作者:周汝昌
1922年胡适始著《红楼梦考证》,所考以作者与版本为两大主题。版本一题另论,作者一题则迟至1931年方有李玄伯《曹雪芹家世新考》发表,是为雪芹祖籍河北丰润说之源头。
胡氏《考证》之后历25年,拙著《红楼梦新证分创稿,至1953年出版,其中有专章论述雪芹上世籍贯出身旗籍等问题,有分节标为《丰润县人》《辽阳俘虏》。自是,人或讥《新证》为“曹学”(以为非“红学”所应致力,故以“曹学”贬哂之)。然而“曹学”却由此确立,而且成为日后“研红”者之重要关注点之一。拙著《新证》内容所包层面相当繁赌,考论籍贯出身,只系其中一小部分。至1980年,冯其庸所著《曹雪芹家世新考》印行,是为专题专著体例的开端。

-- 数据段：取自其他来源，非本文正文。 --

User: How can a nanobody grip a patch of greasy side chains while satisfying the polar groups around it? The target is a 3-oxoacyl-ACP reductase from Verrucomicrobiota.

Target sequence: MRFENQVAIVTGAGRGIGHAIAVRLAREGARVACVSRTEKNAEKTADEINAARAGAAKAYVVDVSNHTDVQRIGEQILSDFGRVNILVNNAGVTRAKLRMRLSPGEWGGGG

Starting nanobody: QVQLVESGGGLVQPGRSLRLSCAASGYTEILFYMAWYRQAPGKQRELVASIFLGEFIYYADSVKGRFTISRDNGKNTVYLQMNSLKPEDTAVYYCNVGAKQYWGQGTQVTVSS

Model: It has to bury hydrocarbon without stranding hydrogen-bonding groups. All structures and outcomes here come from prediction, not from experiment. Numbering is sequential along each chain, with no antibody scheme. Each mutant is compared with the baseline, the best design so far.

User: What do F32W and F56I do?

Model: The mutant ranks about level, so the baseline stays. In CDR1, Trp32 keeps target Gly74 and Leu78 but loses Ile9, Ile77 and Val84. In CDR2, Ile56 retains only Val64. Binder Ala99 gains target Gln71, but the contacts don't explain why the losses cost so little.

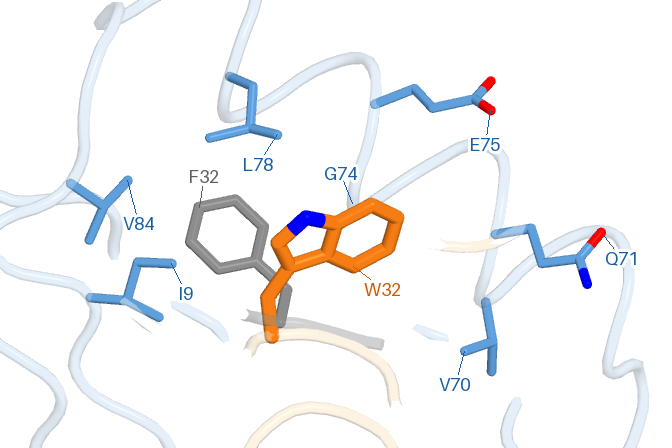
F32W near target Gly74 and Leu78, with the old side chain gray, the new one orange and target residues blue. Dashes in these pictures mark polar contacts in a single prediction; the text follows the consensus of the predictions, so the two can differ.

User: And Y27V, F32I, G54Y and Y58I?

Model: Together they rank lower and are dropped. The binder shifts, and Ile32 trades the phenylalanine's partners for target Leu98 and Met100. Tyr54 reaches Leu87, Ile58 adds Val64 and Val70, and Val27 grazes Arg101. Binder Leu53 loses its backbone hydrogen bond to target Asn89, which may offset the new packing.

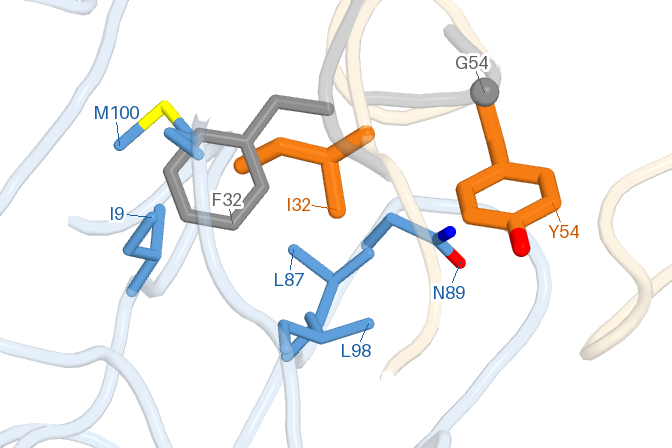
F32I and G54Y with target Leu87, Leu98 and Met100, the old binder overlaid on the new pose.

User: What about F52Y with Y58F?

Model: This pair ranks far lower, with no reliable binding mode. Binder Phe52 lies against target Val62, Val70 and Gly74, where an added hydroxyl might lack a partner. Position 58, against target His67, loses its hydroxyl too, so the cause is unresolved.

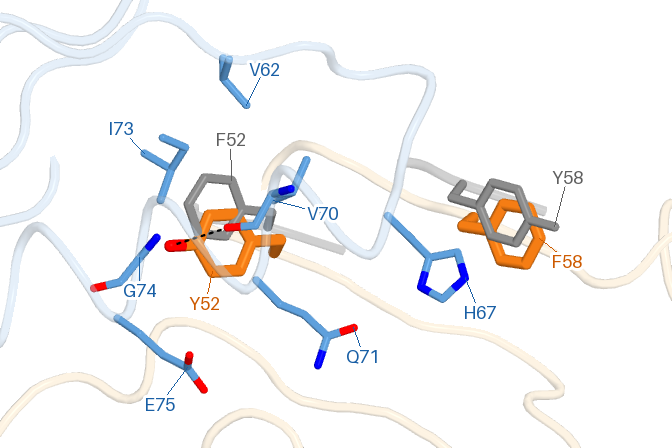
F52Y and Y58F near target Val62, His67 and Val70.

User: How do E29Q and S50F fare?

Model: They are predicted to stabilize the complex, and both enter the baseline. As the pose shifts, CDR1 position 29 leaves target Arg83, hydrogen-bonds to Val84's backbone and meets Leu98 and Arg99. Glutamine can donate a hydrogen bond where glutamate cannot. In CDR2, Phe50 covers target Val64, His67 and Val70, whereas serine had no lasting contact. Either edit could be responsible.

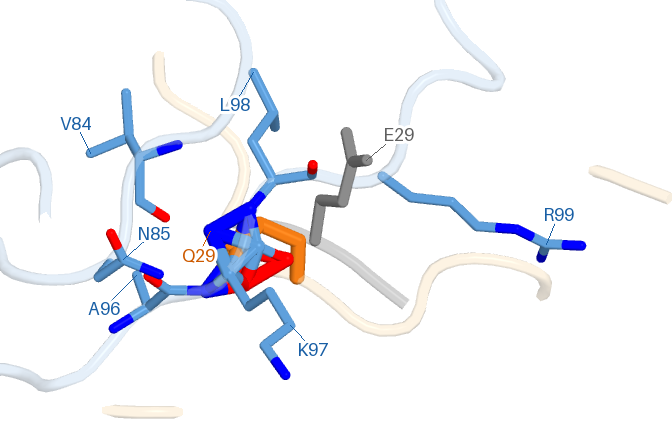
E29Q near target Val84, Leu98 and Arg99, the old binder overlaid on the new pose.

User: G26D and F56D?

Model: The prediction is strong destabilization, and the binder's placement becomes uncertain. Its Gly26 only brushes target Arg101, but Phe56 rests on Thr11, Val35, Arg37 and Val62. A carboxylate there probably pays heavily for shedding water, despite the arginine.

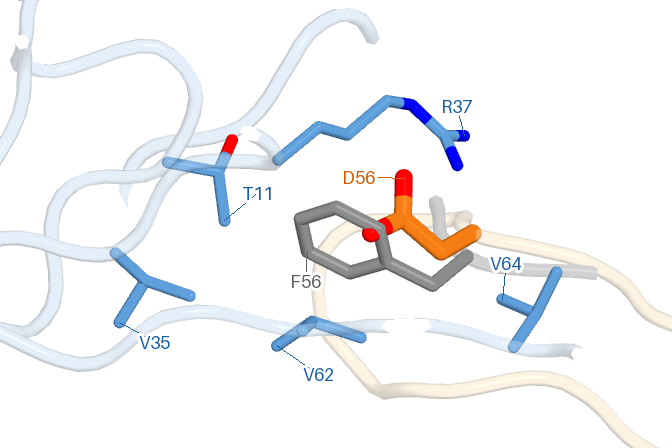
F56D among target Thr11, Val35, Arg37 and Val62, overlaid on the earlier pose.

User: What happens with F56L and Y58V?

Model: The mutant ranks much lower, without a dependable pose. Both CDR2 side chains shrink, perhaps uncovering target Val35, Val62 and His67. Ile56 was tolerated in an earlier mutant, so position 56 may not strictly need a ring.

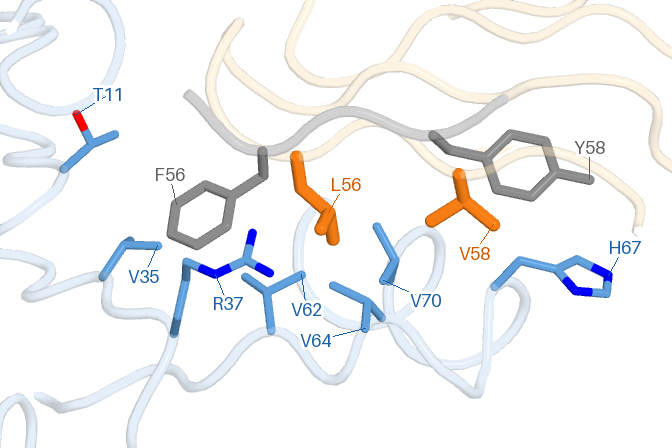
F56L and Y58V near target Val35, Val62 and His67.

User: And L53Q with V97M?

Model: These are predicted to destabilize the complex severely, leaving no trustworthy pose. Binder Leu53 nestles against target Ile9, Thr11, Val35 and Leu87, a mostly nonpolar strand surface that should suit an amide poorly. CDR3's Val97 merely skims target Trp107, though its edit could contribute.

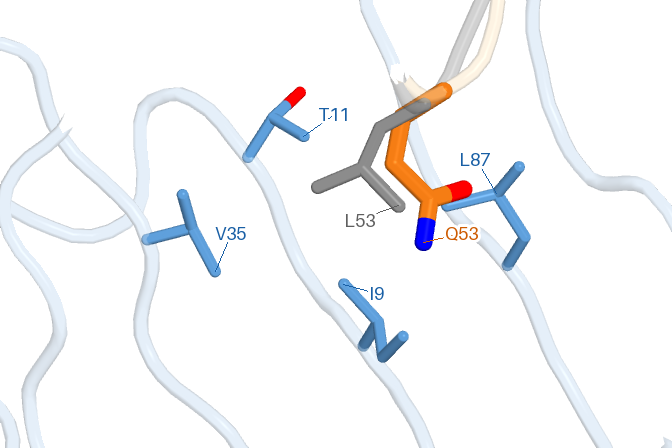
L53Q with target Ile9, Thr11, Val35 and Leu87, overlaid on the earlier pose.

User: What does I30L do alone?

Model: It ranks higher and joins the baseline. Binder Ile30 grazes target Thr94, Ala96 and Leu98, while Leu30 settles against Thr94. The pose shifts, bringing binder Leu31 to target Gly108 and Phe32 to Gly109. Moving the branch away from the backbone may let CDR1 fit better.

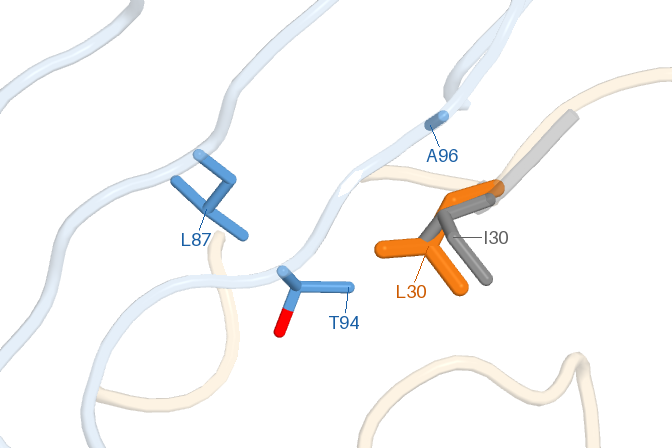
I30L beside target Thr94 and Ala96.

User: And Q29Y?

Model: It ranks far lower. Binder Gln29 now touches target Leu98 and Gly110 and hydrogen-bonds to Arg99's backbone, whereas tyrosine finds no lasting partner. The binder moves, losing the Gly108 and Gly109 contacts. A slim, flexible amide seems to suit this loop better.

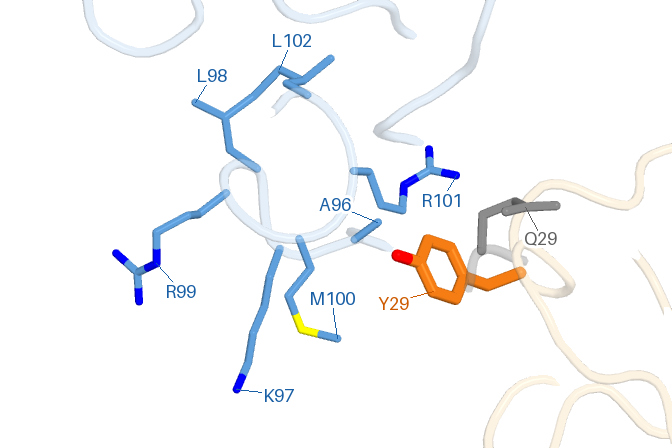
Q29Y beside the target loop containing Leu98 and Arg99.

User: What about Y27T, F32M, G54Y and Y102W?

此专题专著,不但有其专门研究目标,而且也有其专门驳论的对象——此对象即拙著《红楼梦新证》。
冯氏《新考》自称有七大“证实”,为其重大贡献,但主要的归着于四点:(一)雪芹上世祖籍是“辽阳”,与丰润“无关”;(二)曹家“入辽之始祖”是“辽阳”曹俊,此人即载于辽阳旧时出土的孙磐《扩记》的曹俊,亦即“五庆堂曹氏宗谱”二世的泰、义、俊的曹俊;(三)此曹俊由何地入辽的?“尚不可考”——但绝对与河北丰润无涉;(四)雪芹高祖曹振彦本是先隶“汉军旗”而后才改调为满州正白旗包衣的。冯氏以此论点,建构了至今沿称的“辽阳说”,即以之否定“丰润说”。
但冯氏立说的根据理由何在了曰:主要有两宗文物文献(一)《五庆堂曹氏宗谱》;(二)辽阳“二碑”。前者收载了雪芹上世的六代十一人(自锡远、振彦至天佑),后者镌有曹振彦的名字与职衔①。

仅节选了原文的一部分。